• _Problem to solve_
Without the pictures, write out all the lines below exactly as they appear.

[Dataset excerpts]
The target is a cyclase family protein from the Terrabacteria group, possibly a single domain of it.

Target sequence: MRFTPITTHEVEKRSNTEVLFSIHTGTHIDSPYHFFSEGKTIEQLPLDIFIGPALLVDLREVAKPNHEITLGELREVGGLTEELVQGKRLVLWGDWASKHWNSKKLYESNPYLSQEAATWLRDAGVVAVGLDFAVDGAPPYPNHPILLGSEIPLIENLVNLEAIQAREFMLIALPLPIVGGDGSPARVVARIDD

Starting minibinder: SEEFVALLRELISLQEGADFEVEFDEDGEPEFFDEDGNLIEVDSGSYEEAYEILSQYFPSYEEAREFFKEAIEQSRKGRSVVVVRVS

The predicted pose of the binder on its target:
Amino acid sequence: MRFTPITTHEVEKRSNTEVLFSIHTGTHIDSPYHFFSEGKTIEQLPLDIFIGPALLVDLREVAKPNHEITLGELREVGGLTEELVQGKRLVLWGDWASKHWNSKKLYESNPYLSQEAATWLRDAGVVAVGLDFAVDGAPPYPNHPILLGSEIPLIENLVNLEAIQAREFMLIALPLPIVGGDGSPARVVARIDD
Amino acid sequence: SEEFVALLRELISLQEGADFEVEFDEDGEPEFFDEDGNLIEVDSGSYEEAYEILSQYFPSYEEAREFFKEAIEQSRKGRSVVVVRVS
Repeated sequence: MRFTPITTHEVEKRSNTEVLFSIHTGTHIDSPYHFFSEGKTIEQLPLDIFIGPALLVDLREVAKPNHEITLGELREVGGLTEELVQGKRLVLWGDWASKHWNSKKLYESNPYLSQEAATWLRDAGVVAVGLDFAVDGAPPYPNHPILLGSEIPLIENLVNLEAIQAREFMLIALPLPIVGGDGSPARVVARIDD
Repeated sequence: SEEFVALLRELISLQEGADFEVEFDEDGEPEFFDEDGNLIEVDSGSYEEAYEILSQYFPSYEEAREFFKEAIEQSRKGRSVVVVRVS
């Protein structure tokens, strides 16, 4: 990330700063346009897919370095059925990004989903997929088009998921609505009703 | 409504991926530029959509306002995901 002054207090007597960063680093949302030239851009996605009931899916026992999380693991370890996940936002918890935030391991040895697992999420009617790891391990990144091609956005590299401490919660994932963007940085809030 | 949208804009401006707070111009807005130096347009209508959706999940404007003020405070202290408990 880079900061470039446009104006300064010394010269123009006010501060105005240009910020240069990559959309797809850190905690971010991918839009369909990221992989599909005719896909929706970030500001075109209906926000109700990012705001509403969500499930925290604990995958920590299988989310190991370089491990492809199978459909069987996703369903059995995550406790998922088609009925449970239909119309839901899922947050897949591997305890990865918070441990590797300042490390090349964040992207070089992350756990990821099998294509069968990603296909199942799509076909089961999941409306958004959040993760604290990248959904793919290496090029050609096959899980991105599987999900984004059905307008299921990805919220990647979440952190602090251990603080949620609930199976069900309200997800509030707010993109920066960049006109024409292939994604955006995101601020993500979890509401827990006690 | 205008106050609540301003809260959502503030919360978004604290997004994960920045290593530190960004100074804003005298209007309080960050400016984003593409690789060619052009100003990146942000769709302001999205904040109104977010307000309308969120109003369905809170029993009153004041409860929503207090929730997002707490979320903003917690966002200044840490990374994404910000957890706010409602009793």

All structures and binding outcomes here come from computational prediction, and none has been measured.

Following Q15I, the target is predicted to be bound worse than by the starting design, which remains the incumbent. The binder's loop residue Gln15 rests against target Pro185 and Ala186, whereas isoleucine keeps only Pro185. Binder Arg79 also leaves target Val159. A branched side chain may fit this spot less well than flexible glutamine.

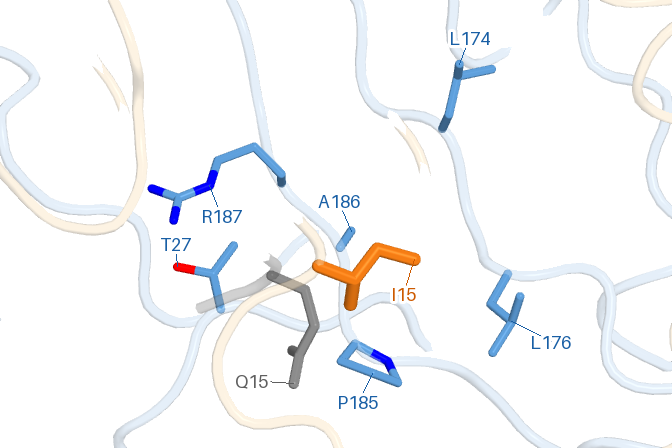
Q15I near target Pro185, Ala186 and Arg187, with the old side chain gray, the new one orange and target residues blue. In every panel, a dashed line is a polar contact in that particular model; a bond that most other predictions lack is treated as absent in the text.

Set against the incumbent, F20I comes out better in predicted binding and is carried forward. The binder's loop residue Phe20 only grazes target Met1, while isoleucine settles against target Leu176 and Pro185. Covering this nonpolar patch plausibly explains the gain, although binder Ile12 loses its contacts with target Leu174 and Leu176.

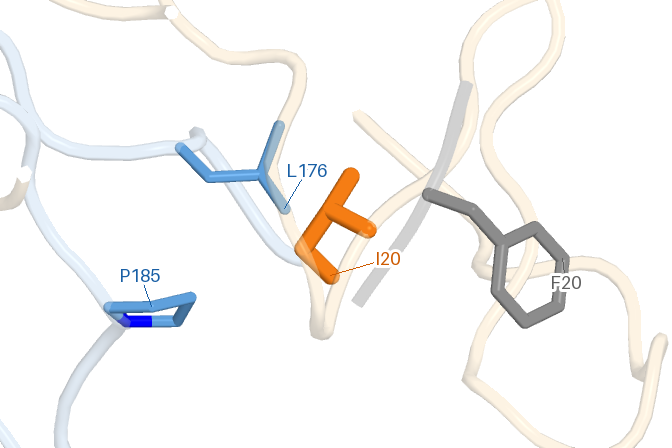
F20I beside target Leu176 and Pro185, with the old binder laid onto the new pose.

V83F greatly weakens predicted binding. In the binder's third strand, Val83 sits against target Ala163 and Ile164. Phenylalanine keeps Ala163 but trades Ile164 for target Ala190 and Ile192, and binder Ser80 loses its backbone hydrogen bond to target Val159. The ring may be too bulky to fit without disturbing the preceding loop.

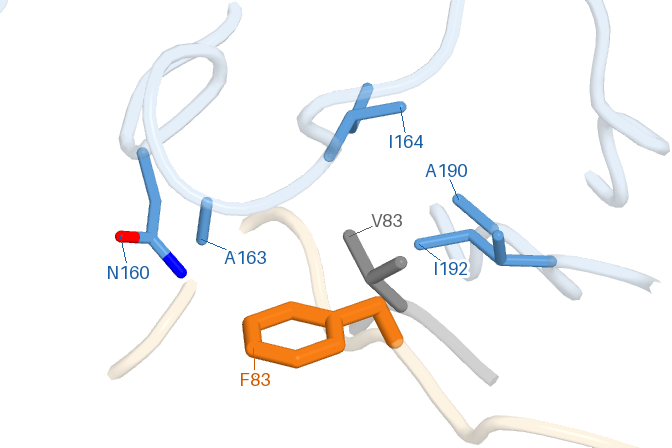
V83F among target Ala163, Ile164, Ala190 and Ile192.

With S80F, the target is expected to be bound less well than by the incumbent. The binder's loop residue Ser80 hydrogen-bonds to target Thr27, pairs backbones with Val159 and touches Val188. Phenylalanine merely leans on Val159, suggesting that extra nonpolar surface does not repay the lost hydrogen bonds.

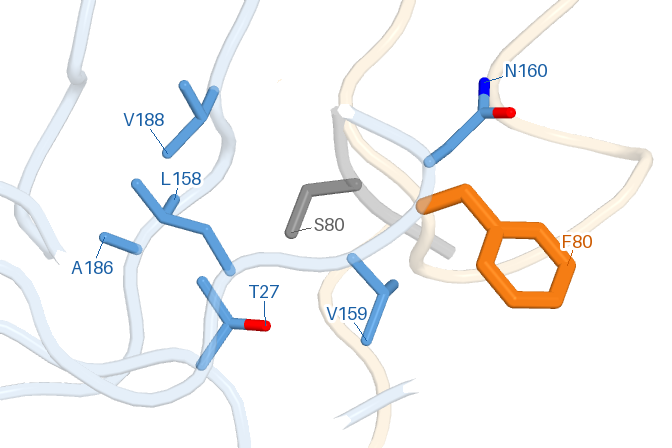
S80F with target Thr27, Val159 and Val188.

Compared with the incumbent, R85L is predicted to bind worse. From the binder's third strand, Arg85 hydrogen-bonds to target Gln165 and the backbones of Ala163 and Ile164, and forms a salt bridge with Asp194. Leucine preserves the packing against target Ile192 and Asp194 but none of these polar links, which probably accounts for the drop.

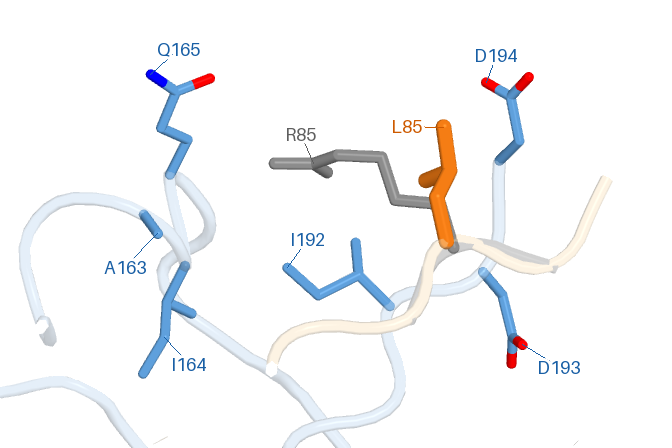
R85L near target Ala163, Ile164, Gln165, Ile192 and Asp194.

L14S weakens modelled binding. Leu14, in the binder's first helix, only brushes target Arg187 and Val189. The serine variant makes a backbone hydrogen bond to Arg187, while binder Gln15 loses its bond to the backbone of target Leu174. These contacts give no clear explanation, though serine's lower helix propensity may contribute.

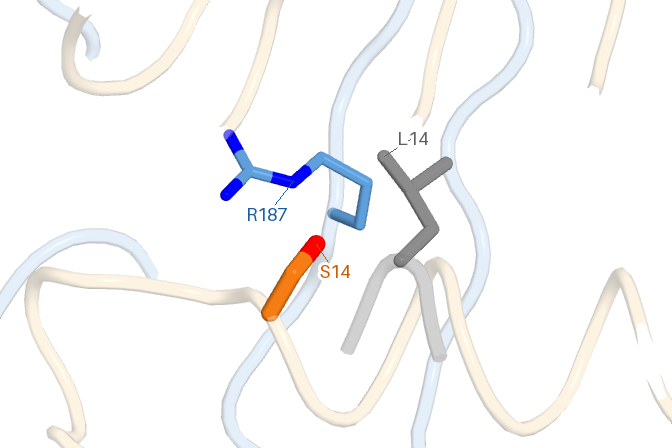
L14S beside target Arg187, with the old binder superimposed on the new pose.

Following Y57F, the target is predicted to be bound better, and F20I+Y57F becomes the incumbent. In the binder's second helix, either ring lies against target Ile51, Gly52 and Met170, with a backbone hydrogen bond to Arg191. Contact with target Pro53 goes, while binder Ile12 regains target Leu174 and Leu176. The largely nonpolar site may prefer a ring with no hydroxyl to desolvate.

• _Solved problem_
The target is a cyclase family protein from the Terrabacteria group, possibly a single domain of it.

Target sequence: MRFTPITTHEVEKRSNTEVLFSIHTGTHIDSPYHFFSEGKTIEQLPLDIFIGPALLVDLREVAKPNHEITLGELREVGGLTEELVQGKRLVLWGDWASKHWNSKKLYESNPYLSQEAATWLRDAGVVAVGLDFAVDGAPPYPNHPILLGSEIPLIENLVNLEAIQAREFMLIALPLPIVGGDGSPARVVARIDD

Starting minibinder: SEEFVALLRELISLQEGADFEVEFDEDGEPEFFDEDGNLIEVDSGSYEEAYEILSQYFPSYEEAREFFKEAIEQSRKGRSVVVVRVS

The predicted pose of the binder on its target:
Amino acid sequence: MRFTPITTHEVEKRSNTEVLFSIHTGTHIDSPYHFFSEGKTIEQLPLDIFIGPALLVDLREVAKPNHEITLGELREVGGLTEELVQGKRLVLWGDWASKHWNSKKLYESNPYLSQEAATWLRDAGVVAVGLDFAVDGAPPYPNHPILLGSEIPLIENLVNLEAIQAREFMLIALPLPIVGGDGSPARVVARIDD
Amino acid sequence: SEEFVALLRELISLQEGADFEVEFDEDGEPEFFDEDGNLIEVDSGSYEEAYEILSQYFPSYEEAREFFKEAIEQSRKGRSVVVVRVS
Repeated sequence: MRFTPITTHEVEKRSNTEVLFSIHTGTHIDSPYHFFSEGKTIEQLPLDIFIGPALLVDLREVAKPNHEITLGELREVGGLTEELVQGKRLVLWGDWASKHWNSKKLYESNPYLSQEAATWLRDAGVVAVGLDFAVDGAPPYPNHPILLGSEIPLIENLVNLEAIQAREFMLIALPLPIVGGDGSPARVVARIDD
Repeated sequence: SEEFVALLRELISLQEGADFEVEFDEDGEPEFFDEDGNLIEVDSGSYEEAYEILSQYFPSYEEAREFFKEAIEQSRKGRSVVVVRVS
């Protein structure tokens, strides 16, 4: 990330700063346009897919370095059925990004989903997929088009998921609505009703 | 409504991926530029959509306002995901 002054207090007597960063680093949302030239851009996605009931899916026992999380693991370890996940936002918890935030391991040895697992999420009617790891391990990144091609956005590299401490919660994932963007940085809030 | 949208804009401006707070111009807005130096347009209508959706999940404007003020405070202290408990 880079900061470039446009104006300064010394010269123009006010501060105005240009910020240069990559959309797809850190905690971010991918839009369909990221992989599909005719896909929706970030500001075109209906926000109700990012705001509403969500499930925290604990995958920590299988989310190991370089491990492809199978459909069987996703369903059995995550406790998922088609009925449970239909119309839901899922947050897949591997305890990865918070441990590797300042490390090349964040992207070089992350756990990821099998294509069968990603296909199942799509076909089961999941409306958004959040993760604290990248959904793919290496090029050609096959899980991105599987999900984004059905307008299921990805919220990647979440952190602090251990603080949620609930199976069900309200997800509030707010993109920066960049006109024409292939994604955006995101601020993500979890509401827990006690 | 205008106050609540301003809260959502503030919360978004604290997004994960920045290593530190960004100074804003005298209007309080960050400016984003593409690789060619052009100003990146942000769709302001999205904040109104977010307000309308969120109003369905809170029993009153004041409860929503207090929730997002707490979320903003917690966002200044840490990374994404910000957890706010409602009793």

All structures and binding outcomes here come from computational prediction, and none has been measured.

Following Q15I, the target is predicted to be bound worse than by the starting design, which remains the incumbent. The binder's loop residue Gln15 rests against target Pro185 and Ala186, whereas isoleucine keeps only Pro185. Binder Arg79 also leaves target Val159. A branched side chain may fit this spot less well than flexible glutamine.

Q15I near target Pro185, Ala186 and Arg187, with the old side chain gray, the new one orange and target residues blue. In every panel, a dashed line is a polar contact in that particular model; a bond that most other predictions lack is treated as absent in the text.

Set against the incumbent, F20I comes out better in predicted binding and is carried forward. The binder's loop residue Phe20 only grazes target Met1, while isoleucine settles against target Leu176 and Pro185. Covering this nonpolar patch plausibly explains the gain, although binder Ile12 loses its contacts with target Leu174 and Leu176.

F20I beside target Leu176 and Pro185, with the old binder laid onto the new pose.

V83F greatly weakens predicted binding. In the binder's third strand, Val83 sits against target Ala163 and Ile164. Phenylalanine keeps Ala163 but trades Ile164 for target Ala190 and Ile192, and binder Ser80 loses its backbone hydrogen bond to target Val159. The ring may be too bulky to fit without disturbing the preceding loop.

V83F among target Ala163, Ile164, Ala190 and Ile192.

With S80F, the target is expected to be bound less well than by the incumbent. The binder's loop residue Ser80 hydrogen-bonds to target Thr27, pairs backbones with Val159 and touches Val188. Phenylalanine merely leans on Val159, suggesting that extra nonpolar surface does not repay the lost hydrogen bonds.

S80F with target Thr27, Val159 and Val188.

Compared with the incumbent, R85L is predicted to bind worse. From the binder's third strand, Arg85 hydrogen-bonds to target Gln165 and the backbones of Ala163 and Ile164, and forms a salt bridge with Asp194. Leucine preserves the packing against target Ile192 and Asp194 but none of these polar links, which probably accounts for the drop.

R85L near target Ala163, Ile164, Gln165, Ile192 and Asp194.

L14S weakens modelled binding. Leu14, in the binder's first helix, only brushes target Arg187 and Val189. The serine variant makes a backbone hydrogen bond to Arg187, while binder Gln15 loses its bond to the backbone of target Leu174. These contacts give no clear explanation, though serine's lower helix propensity may contribute.

L14S beside target Arg187, with the old binder superimposed on the new pose.

Following Y57F, the target is predicted to be bound better, and F20I+Y57F becomes the incumbent. In the binder's second helix, either ring lies against target Ile51, Gly52 and Met170, with a backbone hydrogen bond to Arg191. Contact with target Pro53 goes, while binder Ile12 regains target Leu174 and Leu176. The largely nonpolar site may prefer a ring with no hydroxyl to desolvate.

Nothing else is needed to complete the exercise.